Cynthia Ann Parker – 1836

By | January 26, 2017

“Me Cincee Ann”



Chief Quanah, one of Cynthia Ann Parker’s sons

Cynthia Ann Parker had the unusual distinction in life of being kidnapped twice. Born in about 1825 in Crawford County, Illinois, Cynthia and her large family settled in east Texas in the 1830s and built Fort Parker on the headwaters of the Navasota River in Limestone County.

On the morning of 19 May 1836 several hundred men from the Caddo, Comanche and Kiowa tribes attacked Fort Parker and captured five people, including Cynthia. The others were released but Cynthia stayed with the Comanche for almost 25 years and adopted their ways. She married the Comanche chief Peta Nocona and had two sons, Quanah Parker and Pecos, and a daughter, Topsannah.

On 18 December 1860 Texas Rangers, led by Lawrence Sullivan “Sul” Ross, captured Cynthia and her daughter at the Battle of Pease River at Mule Creek. Nocona was shot but managed to escape with his sons. Back at the Ranger’s base Ross noticed that the woman his men had captured had blue eyes. The woman could not speak English and did not know her name but, when questioned, she told them of her capture as a child.
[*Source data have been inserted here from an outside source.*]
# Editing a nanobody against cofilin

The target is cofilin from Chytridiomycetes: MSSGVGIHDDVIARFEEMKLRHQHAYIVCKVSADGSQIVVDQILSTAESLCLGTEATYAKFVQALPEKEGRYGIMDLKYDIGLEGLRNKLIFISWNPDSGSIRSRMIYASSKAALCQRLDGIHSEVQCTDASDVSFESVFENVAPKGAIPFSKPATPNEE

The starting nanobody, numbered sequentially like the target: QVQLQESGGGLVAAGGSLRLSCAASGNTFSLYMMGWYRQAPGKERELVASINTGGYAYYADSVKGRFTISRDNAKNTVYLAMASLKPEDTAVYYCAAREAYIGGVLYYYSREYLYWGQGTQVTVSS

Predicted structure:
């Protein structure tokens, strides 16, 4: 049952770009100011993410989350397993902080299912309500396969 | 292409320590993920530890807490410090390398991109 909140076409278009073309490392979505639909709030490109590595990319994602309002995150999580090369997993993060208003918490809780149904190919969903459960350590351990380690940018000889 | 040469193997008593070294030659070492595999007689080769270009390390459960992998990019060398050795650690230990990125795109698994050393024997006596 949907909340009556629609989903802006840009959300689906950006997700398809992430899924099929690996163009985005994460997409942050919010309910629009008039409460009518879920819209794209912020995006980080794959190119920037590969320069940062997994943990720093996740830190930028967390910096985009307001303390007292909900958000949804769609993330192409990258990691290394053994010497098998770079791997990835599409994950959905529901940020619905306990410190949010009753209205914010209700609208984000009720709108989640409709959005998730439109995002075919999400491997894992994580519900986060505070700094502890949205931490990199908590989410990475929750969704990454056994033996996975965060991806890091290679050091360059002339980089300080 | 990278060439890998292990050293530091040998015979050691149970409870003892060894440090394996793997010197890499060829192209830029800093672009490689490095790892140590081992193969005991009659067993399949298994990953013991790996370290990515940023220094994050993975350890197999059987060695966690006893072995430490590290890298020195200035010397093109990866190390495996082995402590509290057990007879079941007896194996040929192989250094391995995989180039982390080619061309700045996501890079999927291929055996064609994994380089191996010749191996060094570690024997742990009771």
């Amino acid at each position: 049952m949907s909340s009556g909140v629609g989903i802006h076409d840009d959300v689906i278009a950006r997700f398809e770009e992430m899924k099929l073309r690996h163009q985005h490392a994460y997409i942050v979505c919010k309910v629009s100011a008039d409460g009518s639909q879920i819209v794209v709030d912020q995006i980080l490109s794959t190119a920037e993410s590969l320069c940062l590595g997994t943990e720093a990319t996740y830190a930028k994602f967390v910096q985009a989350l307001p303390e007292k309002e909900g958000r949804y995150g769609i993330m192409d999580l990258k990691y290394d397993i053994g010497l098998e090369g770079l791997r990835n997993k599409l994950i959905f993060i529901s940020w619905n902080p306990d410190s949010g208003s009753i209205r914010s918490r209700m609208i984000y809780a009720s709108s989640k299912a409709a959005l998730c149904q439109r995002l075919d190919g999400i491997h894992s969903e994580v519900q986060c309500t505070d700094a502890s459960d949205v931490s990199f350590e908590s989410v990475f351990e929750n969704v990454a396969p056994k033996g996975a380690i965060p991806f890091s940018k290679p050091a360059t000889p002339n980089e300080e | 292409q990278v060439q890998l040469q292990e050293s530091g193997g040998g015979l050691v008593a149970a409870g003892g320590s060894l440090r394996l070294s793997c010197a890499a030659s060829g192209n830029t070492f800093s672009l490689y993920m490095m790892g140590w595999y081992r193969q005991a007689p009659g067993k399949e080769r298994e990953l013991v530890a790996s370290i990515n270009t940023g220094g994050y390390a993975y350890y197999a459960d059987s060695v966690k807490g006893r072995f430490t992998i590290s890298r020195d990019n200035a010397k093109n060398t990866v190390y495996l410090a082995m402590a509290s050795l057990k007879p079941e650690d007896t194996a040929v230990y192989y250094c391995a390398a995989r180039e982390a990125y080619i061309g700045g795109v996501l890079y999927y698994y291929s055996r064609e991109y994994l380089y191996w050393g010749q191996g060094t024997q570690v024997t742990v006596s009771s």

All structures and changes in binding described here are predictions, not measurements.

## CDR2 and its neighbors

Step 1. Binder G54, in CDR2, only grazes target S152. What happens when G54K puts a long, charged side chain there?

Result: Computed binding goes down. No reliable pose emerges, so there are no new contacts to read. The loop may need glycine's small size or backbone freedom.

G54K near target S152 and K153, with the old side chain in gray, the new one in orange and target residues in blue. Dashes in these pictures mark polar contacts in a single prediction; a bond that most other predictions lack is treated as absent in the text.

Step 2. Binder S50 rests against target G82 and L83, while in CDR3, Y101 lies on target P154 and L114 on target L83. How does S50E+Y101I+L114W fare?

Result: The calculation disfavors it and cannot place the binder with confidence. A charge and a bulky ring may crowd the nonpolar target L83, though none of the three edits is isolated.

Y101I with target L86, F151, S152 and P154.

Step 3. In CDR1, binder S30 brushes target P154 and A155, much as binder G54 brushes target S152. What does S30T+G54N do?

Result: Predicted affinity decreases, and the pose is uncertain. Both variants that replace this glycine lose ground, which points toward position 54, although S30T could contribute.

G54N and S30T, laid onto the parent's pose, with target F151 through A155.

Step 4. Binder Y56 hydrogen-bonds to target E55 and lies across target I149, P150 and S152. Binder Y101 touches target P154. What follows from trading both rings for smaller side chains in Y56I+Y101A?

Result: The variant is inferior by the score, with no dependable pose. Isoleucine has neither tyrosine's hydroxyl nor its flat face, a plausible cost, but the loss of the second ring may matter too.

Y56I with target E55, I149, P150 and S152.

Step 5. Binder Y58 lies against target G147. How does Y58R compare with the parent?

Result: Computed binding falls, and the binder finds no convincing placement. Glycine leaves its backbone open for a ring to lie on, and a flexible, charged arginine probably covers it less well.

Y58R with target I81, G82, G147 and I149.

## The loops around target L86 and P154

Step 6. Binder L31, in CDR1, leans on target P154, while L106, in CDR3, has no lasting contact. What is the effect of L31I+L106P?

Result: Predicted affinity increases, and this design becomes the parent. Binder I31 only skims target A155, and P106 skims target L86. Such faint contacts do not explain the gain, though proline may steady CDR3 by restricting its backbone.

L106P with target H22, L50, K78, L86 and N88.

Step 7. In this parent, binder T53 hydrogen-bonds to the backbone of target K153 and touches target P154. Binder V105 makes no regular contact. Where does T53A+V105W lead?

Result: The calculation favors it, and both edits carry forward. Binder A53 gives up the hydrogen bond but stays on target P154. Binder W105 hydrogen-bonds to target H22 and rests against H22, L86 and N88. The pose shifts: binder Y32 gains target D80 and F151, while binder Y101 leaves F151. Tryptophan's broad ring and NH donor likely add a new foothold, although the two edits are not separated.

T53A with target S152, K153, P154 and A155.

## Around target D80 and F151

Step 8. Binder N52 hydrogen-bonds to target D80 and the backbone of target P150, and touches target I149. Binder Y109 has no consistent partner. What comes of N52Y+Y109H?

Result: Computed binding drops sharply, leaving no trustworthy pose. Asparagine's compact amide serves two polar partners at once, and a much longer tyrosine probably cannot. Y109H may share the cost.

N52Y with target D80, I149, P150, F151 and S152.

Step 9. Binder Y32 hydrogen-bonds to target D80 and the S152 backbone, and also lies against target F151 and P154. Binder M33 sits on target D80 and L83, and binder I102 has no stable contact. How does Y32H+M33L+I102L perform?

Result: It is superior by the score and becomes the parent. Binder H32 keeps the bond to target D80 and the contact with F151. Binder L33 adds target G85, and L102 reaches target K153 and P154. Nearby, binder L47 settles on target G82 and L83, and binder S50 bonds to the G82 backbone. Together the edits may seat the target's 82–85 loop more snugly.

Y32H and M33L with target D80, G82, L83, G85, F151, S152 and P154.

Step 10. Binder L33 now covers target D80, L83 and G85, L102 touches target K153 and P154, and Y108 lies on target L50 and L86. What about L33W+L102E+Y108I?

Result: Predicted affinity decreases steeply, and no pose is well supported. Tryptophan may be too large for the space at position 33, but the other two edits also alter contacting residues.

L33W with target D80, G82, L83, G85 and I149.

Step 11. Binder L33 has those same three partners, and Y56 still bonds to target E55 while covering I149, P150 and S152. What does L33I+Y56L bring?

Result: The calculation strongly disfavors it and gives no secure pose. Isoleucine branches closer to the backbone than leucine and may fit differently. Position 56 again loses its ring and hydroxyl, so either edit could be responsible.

The details matched what Ross knew of the Fort Parker Massacre of 1836. Ross sent the woman to Camp Cooper and a message to Colonel Isaac Parker, the uncle of a young girl kidnapped in the raid. When the colonel said that his niece’s name was Cynthia Anne, the woman said, “Me Cincee Ann.” On 8 April 1861 the Texas legislature made her cousins, Isaac Duke Parker and Benjamin F. Parker, Cynthia Anne’s legal guardians and gave her a league of land and $100 a year for five years.


Fort Parker, Limestone County, Texas, USA


Thursday 19 May 1836


Cynthia never enjoyed her return to “civilization” and attempted to escape several times. In 1863, her son Pecos died of smallpox and her daughter caught influenza and died, aged five, from pneumonia.
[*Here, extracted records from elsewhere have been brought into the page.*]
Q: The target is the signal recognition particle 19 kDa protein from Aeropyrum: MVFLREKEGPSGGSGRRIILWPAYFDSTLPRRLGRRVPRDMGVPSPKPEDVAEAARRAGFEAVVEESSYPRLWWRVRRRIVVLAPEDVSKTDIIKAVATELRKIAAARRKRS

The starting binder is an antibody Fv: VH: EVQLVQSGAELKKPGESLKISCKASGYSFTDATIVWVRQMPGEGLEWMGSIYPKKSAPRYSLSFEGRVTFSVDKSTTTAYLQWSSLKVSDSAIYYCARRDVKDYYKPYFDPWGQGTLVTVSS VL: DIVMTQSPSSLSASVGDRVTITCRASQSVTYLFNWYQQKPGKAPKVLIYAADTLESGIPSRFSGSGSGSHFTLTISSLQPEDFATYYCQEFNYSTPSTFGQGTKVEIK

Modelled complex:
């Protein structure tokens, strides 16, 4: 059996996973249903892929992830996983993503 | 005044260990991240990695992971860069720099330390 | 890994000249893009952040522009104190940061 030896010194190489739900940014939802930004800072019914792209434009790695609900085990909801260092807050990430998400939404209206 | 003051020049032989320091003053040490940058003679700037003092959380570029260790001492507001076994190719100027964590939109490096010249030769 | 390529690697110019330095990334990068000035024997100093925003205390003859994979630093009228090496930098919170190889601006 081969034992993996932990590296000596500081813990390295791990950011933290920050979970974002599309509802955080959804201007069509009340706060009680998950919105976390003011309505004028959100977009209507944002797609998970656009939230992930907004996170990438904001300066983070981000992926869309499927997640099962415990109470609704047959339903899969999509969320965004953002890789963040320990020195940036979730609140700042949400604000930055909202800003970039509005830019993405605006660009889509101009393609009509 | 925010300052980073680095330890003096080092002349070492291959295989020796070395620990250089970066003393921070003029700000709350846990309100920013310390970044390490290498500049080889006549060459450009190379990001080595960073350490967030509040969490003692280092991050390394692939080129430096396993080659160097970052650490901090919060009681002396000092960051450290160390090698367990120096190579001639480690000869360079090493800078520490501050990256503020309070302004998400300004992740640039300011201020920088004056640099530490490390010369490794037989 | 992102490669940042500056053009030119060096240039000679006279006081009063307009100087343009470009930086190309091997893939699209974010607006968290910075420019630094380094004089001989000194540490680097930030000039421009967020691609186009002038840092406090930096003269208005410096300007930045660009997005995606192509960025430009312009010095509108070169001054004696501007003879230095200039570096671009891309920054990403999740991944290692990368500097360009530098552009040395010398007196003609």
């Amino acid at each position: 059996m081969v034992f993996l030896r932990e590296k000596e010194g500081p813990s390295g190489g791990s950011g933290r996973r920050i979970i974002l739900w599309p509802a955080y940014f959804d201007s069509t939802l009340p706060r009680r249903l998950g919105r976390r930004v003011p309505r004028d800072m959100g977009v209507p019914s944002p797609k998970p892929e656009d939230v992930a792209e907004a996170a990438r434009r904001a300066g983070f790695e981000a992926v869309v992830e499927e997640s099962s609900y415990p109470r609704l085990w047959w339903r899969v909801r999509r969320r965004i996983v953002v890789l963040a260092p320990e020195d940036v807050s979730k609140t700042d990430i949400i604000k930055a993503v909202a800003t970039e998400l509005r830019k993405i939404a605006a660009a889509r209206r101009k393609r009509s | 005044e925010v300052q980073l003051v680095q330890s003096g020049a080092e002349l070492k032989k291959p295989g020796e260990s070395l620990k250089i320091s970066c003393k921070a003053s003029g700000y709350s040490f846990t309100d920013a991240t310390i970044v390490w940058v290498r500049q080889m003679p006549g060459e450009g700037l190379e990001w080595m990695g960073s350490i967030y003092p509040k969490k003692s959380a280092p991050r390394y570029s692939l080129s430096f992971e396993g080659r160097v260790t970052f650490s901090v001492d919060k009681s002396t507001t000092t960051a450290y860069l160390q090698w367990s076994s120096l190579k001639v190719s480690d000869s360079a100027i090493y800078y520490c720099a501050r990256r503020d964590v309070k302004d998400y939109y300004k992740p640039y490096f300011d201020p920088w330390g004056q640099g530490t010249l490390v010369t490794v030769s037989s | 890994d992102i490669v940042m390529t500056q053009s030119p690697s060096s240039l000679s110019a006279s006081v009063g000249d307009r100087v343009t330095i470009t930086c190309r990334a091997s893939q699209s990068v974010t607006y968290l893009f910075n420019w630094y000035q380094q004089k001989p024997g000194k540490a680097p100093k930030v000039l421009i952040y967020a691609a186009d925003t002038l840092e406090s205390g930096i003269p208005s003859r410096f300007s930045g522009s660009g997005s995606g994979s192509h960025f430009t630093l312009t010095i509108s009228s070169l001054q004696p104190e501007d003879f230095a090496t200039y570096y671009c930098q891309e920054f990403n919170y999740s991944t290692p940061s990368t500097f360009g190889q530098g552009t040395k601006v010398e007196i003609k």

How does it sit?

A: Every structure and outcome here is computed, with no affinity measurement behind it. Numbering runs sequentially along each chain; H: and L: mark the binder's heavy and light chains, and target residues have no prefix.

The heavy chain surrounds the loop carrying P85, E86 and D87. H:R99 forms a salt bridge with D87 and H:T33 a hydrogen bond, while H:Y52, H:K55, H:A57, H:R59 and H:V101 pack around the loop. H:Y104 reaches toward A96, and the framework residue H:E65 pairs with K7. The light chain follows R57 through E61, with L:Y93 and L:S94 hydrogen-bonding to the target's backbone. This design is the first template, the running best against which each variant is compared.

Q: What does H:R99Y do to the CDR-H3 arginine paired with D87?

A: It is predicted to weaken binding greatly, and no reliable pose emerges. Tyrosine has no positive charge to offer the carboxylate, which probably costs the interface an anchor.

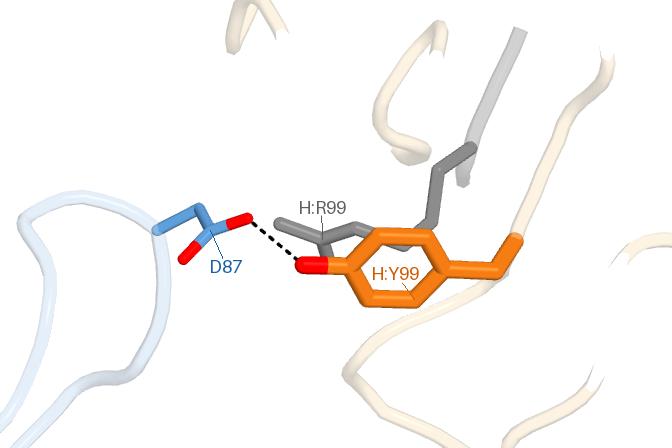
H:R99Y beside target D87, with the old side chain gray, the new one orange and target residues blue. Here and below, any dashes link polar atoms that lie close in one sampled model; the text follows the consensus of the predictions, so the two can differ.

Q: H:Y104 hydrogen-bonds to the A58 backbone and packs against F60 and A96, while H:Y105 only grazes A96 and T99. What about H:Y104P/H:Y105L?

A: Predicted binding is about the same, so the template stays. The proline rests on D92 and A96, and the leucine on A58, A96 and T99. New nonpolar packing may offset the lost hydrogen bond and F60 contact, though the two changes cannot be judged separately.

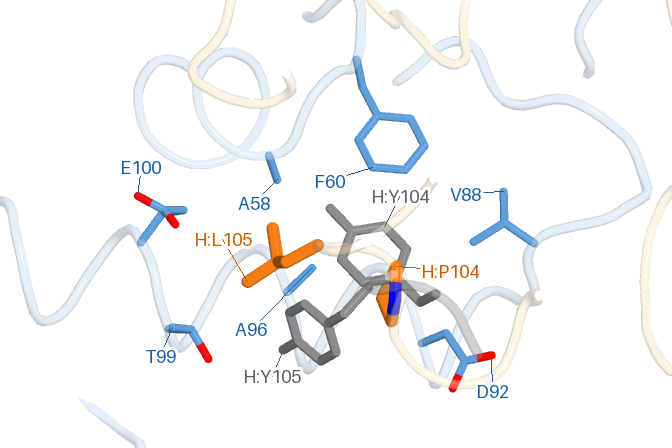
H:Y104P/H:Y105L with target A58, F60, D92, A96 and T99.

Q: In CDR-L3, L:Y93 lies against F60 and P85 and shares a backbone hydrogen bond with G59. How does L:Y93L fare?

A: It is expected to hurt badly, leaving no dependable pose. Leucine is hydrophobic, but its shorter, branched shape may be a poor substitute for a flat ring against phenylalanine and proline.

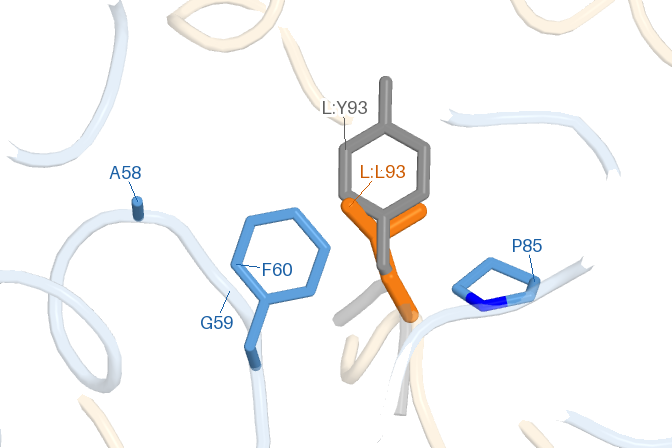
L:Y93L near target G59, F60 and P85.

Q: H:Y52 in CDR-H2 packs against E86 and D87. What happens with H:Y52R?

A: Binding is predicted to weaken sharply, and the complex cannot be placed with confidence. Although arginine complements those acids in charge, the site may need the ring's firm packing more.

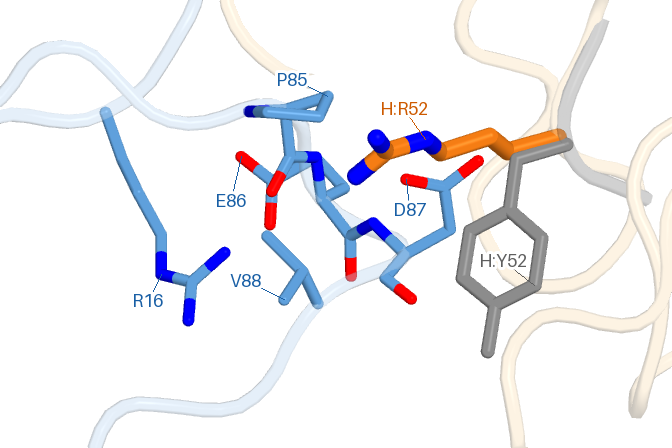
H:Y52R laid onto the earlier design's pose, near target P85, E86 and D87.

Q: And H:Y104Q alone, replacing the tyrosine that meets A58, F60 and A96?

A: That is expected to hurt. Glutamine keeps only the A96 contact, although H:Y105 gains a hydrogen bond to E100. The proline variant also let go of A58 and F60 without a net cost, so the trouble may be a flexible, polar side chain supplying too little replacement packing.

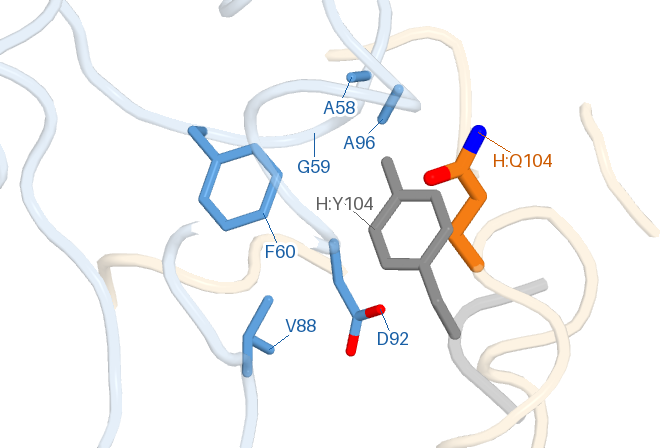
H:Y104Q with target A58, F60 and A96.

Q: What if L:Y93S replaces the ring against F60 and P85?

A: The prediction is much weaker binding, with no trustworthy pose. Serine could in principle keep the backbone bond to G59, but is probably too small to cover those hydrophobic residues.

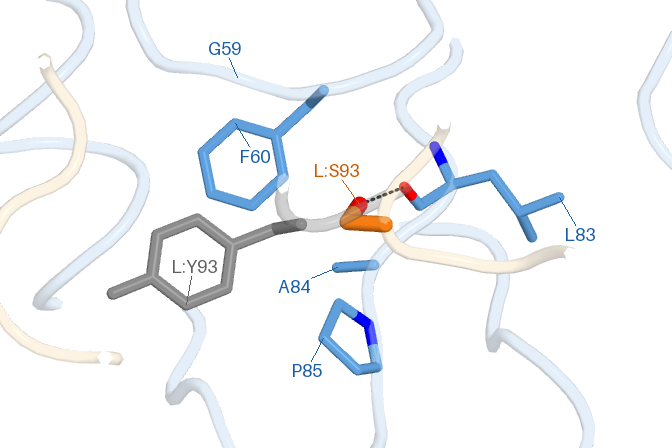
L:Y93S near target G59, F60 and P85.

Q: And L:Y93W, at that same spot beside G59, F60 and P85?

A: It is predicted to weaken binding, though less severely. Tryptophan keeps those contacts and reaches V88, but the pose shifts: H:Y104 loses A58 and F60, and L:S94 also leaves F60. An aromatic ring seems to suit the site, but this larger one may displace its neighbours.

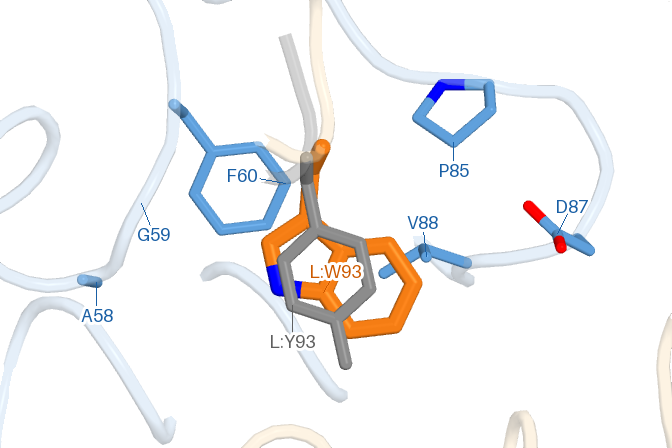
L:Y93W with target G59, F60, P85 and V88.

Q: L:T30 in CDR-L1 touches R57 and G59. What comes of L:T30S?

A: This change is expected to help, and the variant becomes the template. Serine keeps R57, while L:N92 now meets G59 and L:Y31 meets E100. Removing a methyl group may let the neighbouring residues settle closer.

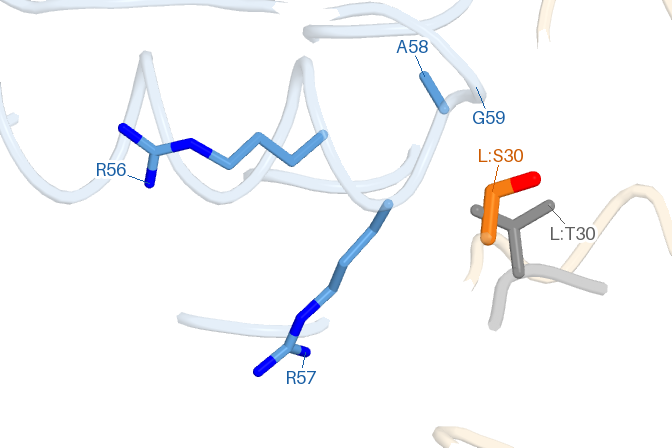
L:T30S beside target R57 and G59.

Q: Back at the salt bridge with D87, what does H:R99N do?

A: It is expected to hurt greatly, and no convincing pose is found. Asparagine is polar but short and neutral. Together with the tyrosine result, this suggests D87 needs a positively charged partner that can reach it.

Cynthia was heartbroken and refused to eat. She died in 1870 at the age of 45 and was buried in Fosterville Cemetery in Anderson County near Frankston. In 1910 her son, Quanah, moved her body to the Post Oak Cemetery near Cache, Oklahoma. She was later moved to Fort Sill, Oklahoma, and reburied beside Quanah who died on 23 February 1911.


The city of Crowell, Texas, holds an annual Cynthia Ann Parker Festival.